Firma invitada: José Serrano Belinchón

Las gentes somos así y no tenemos remedio. Enseguida echamos al olvido el paso por el mundo de un número interminable de personajes de la grande o de la pequeña Historia, donde entra en juego el pasar por la vida de personajes ilustres, de héroes anónimos cercanos a nosotros, cuya memoria reclama con justicia al menos unas palabras de recuerdo. Estas tierras nuestras poseen una larga nómina de personajes desaparecidos que fueron ejemplares, que dieron su vida por serlo muchos de ellos, cuya memoria reclama un puesto de honor en la historia, al menos, de la tierra en donde nacieron. Razón de justicia. Fue el caso del personaje al que me refiero hoy, para tantos, incluidos sus paisanos, injustamente desconocido.

Un olvidado ilustreSe trata de Mariano Barberán, héroe de la Aviación Española, nacido en Guadalajara el 14 de octubre de 1895. Ingeniero Militar por la Academia de su ciudad natal, cuenta en la historia de su vida con el hecho de haber reali­zado el 11 de junio de 1933, acompañado del teniente Collar, la travesía de Sevilla a Cuba en vuelo de 39 horas y 50 minu­tos sobre el mar, pilotando el avión “Cuatro Vientos”. Viaje éste del que quedó constancia puntual en escrito al general Vives Camino, según noticia recibida de viva voz a su llegada a la isla de Cuba.

Días después emprendieron, no se sabe por qué, un vuelo desde La Habana hasta Méjico, donde ambos pilotos se dieron por desaparecidos, según se creyó, al estrellarse el “Cuatro Vientos” por falta de combustible y ser comidos quizás sus ocupantes por miembros incontrolados de alguna tribu indígena.

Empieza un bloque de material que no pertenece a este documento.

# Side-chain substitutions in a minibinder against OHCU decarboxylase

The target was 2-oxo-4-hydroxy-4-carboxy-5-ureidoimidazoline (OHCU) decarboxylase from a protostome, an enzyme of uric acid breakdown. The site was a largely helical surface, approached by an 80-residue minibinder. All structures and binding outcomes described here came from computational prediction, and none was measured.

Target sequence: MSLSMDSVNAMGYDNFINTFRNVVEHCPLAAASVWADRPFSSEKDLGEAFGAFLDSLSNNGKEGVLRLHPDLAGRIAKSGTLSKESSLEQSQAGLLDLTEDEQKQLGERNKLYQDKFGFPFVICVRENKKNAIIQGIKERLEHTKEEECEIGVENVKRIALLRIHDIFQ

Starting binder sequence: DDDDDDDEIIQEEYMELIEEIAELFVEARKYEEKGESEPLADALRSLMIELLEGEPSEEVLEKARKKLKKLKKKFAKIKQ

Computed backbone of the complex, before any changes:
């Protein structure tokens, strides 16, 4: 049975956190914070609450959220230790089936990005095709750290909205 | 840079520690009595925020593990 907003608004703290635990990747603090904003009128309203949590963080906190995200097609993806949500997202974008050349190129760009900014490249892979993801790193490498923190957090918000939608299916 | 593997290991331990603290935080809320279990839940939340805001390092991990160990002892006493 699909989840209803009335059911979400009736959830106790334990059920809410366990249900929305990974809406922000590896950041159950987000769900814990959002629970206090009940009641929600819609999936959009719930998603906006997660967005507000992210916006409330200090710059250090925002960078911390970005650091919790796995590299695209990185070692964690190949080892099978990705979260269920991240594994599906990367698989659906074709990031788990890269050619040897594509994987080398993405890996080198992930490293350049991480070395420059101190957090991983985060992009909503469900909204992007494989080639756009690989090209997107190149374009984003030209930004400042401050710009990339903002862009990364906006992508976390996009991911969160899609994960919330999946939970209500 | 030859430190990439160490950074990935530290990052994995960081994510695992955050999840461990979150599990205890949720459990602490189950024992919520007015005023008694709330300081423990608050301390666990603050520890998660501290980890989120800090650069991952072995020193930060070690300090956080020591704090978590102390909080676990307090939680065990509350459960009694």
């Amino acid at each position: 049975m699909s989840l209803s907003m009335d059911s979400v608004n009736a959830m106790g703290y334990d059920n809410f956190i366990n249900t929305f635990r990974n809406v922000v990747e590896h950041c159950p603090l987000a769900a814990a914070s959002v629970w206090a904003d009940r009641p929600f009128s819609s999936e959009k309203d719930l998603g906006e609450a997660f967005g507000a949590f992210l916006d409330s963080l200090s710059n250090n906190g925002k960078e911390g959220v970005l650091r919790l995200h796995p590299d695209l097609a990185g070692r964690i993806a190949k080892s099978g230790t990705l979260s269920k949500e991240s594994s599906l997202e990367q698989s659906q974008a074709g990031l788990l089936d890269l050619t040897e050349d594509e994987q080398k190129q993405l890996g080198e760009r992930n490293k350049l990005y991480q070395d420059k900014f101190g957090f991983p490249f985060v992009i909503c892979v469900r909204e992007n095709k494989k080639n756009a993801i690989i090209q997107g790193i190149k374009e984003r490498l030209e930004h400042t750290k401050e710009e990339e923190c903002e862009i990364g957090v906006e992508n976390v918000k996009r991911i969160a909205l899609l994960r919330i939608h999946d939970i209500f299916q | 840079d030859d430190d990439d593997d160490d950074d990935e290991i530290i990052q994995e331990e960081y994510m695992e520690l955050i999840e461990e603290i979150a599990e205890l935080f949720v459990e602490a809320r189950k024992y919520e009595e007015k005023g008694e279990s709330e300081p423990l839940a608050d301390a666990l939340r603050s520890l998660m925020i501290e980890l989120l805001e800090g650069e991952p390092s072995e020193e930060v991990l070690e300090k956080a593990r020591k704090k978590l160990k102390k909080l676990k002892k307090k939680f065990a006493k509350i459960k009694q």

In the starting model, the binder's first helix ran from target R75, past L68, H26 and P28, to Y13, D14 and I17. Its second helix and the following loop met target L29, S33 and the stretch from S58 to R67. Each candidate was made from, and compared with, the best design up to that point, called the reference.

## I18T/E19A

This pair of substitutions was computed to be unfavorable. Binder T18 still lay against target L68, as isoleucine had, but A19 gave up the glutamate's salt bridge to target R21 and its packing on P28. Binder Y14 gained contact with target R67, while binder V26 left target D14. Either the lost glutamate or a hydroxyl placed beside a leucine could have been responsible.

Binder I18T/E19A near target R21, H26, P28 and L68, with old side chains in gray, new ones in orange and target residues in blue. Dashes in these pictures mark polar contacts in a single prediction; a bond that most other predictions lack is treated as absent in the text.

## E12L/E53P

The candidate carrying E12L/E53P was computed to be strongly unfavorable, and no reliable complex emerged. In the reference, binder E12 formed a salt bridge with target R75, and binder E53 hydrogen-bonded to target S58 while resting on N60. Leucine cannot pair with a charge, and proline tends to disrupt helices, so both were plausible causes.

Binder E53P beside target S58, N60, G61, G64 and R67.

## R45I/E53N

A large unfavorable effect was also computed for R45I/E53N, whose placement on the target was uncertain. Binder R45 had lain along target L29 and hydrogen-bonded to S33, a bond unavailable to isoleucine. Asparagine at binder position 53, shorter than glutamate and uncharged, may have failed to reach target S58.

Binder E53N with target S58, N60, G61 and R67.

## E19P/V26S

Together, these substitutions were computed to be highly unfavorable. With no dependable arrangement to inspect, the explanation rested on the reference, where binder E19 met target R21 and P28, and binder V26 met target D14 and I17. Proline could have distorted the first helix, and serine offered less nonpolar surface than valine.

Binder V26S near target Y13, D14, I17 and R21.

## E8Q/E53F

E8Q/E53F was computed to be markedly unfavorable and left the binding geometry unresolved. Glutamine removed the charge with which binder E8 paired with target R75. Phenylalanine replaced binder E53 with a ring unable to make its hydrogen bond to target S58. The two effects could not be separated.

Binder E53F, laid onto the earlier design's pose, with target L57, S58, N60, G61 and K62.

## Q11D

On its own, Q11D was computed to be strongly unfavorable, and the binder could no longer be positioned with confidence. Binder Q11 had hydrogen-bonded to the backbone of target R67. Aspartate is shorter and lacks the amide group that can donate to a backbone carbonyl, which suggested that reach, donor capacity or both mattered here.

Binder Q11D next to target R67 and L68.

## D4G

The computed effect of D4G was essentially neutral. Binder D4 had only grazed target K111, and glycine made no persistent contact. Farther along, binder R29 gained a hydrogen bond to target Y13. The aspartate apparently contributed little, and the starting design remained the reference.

Noticias más recientes llegadas de Méjico, pusieron de manifiesto, sesenta y dos años más tarde, que los dos pilotos españoles murieron víctimas de un asesinato, dos días después de haber aterrizado en tierras mejicanas procedentes de Cuba. Fueron los autores del doble crimen los salteadores Bonifacio Carrera, Romualdo Palanca­res y dos hijos de éste. Los cuerpos fueron enterrados en una cueva cercana a la Guacamaya, donde se descu­brieron el día 16 de abril de 1995. A instancia del Ayunta­miento del Guadalajara presidido por don José María Bris, los restos mortales del capitán Mariano Barberán se repatriaron a su ciudad natal un año después de haber sido descubiertos, recibidos con honores y enterrados en su cementerio de manera definiti­va.

El capitán Barberán fue uno de los aviadores españoles más cultos y entusiastas. Escribió varios trabajos acerca de la Aviación, y se le consideró como una autoridad por cuanto se refería a la navegación aérea, por entonces en sus comienzos.